Много лет спустя, когда каждая новая попка становилась, по определению, все менее прекрасной (он научился видеть в этом даже свою красоту), он, как подлинный мальчик, все еще хотел разобраться и разобрать на детали, колесики и винтики это сложное, неподвластное разуму устройство любви. Он придумал любовный договор, в сущности, просто игру, любовное признание, слова, расставленные в юридическом порядке, но они вдруг начали жить удивительно отдельно, сами по себе. Неумолимо, как отправление поезда, надвигалось семнадцатое сентября, когда они должны были распрощаться на безлюдном всегда любовном вокзале. И семнадцатое число, самое главное колесико этого хитрого механизма любви, становилось отточенным с двух сторон холодным оружием, его будто приставили к горлу и потребовали закончить, расстаться, найти изъяны друг в друге, забыть, и что-то начало неумолимо меняться в их отношениях. А все можно было просто отменить, сказать: «Пошутили, и хватит». Но Саша Васильев не мог произнести такое, хотя совсем даже не хотел расстаться. По какому-то продиктованному свыше мужскому упрямству, он был должен, просто обязан самому себе дожить до расставания, чтобы узнать, как вертится, как вращается в нем этот механизм любви. И только когда сердце сожмется до острейшей, непереносимой боли, найти ее снова в сети и сказать – я понял, это ты и больше никто.

– Я тоже чувствую, – сказал тогда Саша-Вася.

– Что? Что ты можешь чувствовать?!

Ту привстала на локоть и посмотрела ему в лицо.

– Все, – ответил он.

– Ты ничего не договариваешь! Никогда!

– Что ты на меня так смотришь? – сказал он и добавил: – Прекрасная попка.

Ту не знала истории про «8 ½», Катю и его, но ответила так же, как первая жена много лет назад:

– Ну тебя! Ни-че-го не понимаешь! Достал…
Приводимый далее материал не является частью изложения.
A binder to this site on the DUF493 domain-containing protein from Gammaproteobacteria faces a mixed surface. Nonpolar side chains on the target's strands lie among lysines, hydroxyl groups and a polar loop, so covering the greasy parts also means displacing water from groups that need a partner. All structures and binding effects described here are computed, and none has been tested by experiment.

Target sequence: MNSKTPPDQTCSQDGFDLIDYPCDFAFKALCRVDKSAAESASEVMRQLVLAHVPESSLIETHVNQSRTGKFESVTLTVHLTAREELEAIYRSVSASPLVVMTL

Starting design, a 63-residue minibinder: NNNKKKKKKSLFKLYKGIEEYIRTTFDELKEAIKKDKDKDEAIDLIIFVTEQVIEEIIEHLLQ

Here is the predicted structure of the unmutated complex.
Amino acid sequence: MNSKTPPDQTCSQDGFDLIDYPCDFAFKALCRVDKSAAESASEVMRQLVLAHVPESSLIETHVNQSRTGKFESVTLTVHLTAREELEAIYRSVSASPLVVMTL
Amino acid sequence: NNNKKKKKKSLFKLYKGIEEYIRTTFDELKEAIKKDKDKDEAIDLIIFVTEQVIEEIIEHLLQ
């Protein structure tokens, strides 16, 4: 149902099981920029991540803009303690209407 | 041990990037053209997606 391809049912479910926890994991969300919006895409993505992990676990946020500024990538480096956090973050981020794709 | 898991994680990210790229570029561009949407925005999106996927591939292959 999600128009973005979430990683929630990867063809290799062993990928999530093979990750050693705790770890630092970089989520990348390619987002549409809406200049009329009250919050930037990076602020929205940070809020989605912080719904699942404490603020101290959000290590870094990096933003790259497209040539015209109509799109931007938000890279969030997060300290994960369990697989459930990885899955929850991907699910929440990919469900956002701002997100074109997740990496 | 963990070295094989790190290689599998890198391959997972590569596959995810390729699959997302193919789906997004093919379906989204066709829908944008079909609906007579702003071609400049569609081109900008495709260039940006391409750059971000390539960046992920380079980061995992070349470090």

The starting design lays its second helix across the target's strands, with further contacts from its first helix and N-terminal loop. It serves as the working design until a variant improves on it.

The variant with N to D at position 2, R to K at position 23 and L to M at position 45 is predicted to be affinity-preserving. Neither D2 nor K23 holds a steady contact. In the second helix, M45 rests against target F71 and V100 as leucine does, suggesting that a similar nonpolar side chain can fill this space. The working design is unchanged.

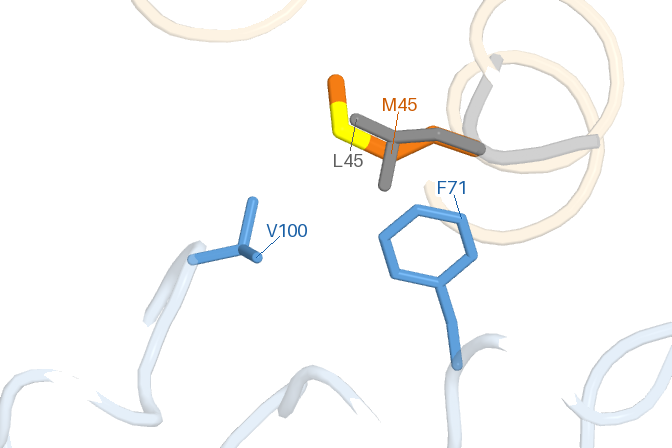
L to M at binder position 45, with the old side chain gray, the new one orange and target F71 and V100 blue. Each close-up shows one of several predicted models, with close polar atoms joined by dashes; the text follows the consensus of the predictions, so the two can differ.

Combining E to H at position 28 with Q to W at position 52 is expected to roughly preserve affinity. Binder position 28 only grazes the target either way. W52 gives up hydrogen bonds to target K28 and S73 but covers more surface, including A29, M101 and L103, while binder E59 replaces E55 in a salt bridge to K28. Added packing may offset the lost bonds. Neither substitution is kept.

Васильев понимал, что в этой пьесе он должен сейчас объявить, что никакого семнадцатого числа не будет, они соединены навеки, как говорится, до конца дней, но не мог, с упрямой силой ощущал: он другой. В нем, как, наверное, в каждом мужчине, жил-был, ел и пил ген расставания. Именно он заставлял всю его мужскую жизнь смотреть по сторонам на женщин и повторять с интонацией запертого в клетку попугая – «прекрасная попка, прекрасная попка».